Exercise directions - Please return all lines from the records below that include the string "along".

Provided information -

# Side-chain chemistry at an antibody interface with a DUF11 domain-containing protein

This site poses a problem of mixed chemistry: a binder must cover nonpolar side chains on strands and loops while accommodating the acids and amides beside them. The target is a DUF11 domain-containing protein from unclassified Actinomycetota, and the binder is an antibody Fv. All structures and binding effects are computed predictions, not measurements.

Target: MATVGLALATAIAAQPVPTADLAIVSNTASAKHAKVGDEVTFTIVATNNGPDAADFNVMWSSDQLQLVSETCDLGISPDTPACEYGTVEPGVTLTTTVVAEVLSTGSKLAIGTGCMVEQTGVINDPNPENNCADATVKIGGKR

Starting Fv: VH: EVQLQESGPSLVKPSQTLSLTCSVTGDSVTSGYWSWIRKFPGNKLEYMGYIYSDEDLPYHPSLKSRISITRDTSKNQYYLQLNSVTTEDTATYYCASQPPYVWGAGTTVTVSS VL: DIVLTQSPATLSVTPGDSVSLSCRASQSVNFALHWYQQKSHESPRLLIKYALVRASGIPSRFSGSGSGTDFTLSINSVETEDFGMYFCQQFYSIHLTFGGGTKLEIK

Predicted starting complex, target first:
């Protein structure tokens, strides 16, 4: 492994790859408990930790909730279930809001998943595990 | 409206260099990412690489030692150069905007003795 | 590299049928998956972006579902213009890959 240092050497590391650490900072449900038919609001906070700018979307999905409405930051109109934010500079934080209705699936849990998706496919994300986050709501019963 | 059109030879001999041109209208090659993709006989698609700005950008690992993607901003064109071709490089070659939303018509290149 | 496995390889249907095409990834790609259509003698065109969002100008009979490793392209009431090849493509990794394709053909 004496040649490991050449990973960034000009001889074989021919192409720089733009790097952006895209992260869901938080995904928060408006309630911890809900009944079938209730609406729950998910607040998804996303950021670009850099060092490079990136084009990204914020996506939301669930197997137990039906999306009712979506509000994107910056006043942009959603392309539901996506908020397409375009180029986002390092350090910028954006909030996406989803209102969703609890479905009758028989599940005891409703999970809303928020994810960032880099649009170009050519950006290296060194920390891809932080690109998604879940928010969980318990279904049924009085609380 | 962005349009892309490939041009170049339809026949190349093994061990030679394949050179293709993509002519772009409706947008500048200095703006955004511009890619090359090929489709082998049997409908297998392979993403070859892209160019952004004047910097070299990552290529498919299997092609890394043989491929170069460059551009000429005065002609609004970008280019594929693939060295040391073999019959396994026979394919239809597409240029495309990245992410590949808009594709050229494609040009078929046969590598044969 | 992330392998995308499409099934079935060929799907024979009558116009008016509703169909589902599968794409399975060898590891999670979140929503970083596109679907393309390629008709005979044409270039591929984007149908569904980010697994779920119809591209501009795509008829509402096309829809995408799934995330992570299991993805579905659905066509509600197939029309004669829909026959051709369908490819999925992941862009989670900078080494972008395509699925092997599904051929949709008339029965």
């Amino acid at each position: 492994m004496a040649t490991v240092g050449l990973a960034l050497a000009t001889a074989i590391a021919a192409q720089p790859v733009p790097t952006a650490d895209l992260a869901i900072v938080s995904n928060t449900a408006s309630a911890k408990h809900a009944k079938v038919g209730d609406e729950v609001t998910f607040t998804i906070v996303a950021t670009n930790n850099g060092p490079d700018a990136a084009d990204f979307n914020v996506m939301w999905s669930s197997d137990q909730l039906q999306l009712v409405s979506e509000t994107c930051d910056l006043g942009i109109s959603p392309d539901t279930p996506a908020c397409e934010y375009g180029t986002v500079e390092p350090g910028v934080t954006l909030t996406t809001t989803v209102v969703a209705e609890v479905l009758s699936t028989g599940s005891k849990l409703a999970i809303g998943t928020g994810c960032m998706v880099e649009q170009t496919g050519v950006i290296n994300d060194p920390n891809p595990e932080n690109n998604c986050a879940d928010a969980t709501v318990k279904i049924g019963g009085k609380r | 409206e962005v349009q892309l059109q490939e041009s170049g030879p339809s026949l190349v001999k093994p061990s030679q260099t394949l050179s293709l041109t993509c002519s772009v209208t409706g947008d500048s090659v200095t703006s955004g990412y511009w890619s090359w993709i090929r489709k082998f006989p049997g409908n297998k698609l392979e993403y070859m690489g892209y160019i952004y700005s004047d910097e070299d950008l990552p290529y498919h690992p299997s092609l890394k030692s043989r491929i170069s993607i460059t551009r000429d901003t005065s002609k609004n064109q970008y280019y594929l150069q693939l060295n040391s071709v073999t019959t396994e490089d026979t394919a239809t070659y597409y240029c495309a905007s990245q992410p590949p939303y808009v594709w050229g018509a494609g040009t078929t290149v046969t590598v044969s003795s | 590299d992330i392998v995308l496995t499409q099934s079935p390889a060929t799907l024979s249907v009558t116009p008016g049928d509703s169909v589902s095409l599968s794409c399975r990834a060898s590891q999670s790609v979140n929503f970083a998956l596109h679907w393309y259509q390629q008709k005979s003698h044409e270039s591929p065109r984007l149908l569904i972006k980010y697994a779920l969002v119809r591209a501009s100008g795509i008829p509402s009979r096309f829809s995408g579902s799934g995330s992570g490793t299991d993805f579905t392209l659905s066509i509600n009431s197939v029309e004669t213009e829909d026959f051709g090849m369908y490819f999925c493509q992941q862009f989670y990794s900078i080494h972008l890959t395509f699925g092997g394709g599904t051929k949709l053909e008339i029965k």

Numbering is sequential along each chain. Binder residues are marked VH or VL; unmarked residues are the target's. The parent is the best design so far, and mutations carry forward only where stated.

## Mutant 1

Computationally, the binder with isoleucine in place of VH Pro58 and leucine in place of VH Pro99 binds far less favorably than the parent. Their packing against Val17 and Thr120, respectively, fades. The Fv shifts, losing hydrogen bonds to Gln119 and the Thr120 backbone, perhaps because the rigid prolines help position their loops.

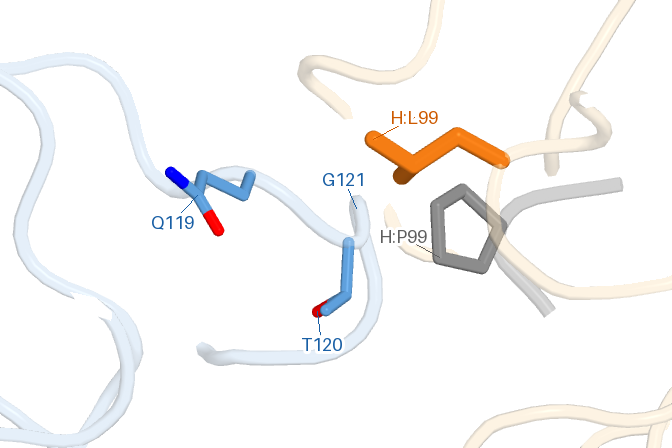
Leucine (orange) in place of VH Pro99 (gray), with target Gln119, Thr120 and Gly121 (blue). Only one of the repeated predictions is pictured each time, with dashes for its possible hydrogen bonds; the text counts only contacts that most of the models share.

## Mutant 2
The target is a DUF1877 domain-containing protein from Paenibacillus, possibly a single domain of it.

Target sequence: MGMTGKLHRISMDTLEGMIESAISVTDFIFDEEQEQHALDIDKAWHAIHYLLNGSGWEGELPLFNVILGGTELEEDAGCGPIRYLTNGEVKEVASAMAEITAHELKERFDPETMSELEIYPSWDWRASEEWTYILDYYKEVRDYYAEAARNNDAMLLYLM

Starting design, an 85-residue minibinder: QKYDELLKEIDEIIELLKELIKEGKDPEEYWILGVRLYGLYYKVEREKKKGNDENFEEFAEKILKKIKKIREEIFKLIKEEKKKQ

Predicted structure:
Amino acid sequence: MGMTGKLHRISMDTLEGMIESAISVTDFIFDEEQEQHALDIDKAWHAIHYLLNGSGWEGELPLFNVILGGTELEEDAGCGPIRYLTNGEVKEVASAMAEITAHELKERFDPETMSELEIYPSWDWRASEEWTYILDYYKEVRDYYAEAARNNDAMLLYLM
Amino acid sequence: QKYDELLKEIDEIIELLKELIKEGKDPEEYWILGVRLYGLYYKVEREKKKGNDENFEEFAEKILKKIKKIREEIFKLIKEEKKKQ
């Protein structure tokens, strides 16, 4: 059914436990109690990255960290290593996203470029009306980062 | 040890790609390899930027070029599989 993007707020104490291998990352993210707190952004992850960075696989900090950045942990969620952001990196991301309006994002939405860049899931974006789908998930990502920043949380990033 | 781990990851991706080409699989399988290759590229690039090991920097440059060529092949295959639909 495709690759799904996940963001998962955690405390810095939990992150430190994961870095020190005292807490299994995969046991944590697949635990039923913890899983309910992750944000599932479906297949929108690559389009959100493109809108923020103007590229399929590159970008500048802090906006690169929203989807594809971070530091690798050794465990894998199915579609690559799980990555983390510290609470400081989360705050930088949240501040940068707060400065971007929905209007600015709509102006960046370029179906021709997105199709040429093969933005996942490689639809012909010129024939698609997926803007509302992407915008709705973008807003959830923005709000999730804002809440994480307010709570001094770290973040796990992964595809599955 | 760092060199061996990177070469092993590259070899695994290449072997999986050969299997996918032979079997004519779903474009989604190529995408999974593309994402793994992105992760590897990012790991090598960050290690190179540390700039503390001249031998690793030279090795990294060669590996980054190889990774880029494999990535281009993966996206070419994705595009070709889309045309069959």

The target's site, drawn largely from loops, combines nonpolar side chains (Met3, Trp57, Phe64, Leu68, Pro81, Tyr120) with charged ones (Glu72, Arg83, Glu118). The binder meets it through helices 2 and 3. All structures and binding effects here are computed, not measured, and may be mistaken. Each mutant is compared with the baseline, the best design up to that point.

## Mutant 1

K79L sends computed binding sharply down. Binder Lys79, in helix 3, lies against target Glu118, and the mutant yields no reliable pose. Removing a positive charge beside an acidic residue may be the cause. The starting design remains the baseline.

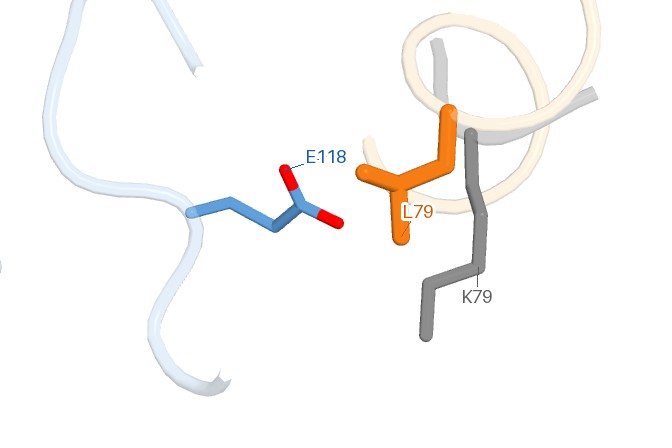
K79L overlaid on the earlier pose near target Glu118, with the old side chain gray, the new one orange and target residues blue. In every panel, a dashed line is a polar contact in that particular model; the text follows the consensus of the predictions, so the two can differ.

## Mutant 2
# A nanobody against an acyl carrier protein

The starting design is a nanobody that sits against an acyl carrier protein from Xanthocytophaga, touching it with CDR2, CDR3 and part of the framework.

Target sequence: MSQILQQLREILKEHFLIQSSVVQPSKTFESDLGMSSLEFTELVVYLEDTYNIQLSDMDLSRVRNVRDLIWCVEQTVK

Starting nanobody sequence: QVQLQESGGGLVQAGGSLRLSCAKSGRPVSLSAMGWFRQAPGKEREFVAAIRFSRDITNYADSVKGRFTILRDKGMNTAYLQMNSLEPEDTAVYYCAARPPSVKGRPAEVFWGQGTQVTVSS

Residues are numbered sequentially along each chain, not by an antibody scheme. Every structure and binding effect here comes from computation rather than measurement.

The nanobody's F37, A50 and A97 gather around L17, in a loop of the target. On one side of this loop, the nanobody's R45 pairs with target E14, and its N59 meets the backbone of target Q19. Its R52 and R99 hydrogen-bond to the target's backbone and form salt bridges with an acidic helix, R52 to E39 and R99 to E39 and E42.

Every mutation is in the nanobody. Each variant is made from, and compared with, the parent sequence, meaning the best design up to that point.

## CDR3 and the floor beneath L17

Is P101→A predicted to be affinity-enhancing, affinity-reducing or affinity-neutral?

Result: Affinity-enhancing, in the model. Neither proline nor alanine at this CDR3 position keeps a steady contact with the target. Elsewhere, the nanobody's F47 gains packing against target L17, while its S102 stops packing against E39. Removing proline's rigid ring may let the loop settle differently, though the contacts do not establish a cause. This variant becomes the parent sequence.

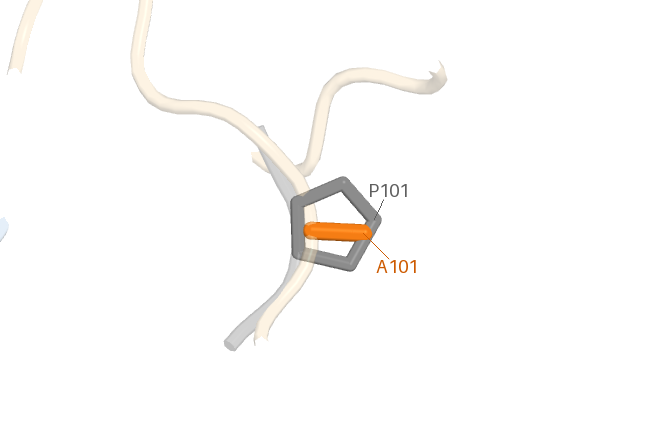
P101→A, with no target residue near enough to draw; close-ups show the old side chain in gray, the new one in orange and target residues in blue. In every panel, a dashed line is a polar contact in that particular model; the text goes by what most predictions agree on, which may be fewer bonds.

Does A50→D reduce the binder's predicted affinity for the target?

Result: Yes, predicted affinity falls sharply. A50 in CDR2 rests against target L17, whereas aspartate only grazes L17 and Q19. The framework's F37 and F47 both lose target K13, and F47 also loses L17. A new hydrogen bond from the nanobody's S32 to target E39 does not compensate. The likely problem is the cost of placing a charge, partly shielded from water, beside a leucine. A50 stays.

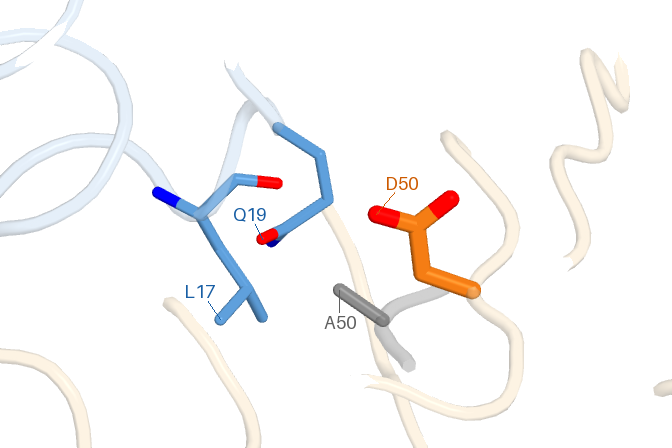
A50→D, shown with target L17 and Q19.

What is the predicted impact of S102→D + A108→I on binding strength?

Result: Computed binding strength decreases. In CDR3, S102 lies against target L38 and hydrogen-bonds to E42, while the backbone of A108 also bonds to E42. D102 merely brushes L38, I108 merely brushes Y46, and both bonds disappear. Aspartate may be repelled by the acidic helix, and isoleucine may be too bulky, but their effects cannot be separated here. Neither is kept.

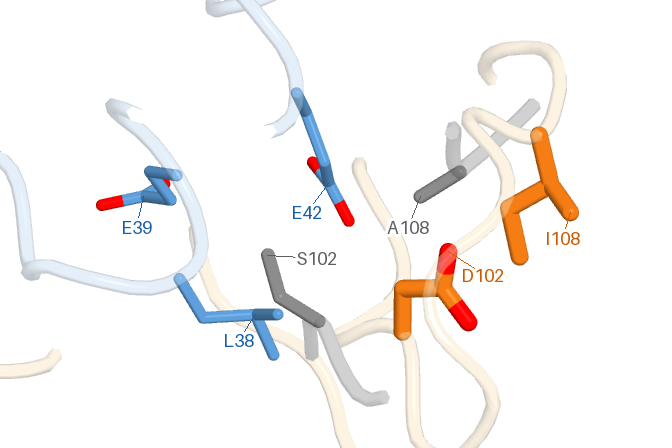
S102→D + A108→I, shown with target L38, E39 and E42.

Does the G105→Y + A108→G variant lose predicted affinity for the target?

Result -
Numbering is sequential along each chain. Binder residues are marked VH or VL; unmarked residues are the target's. The parent is the best design so far, and mutations carry forward only where stated.
Residues are numbered sequentially along each chain, not by an antibody scheme. Every structure and binding effect here comes from computation rather than measurement.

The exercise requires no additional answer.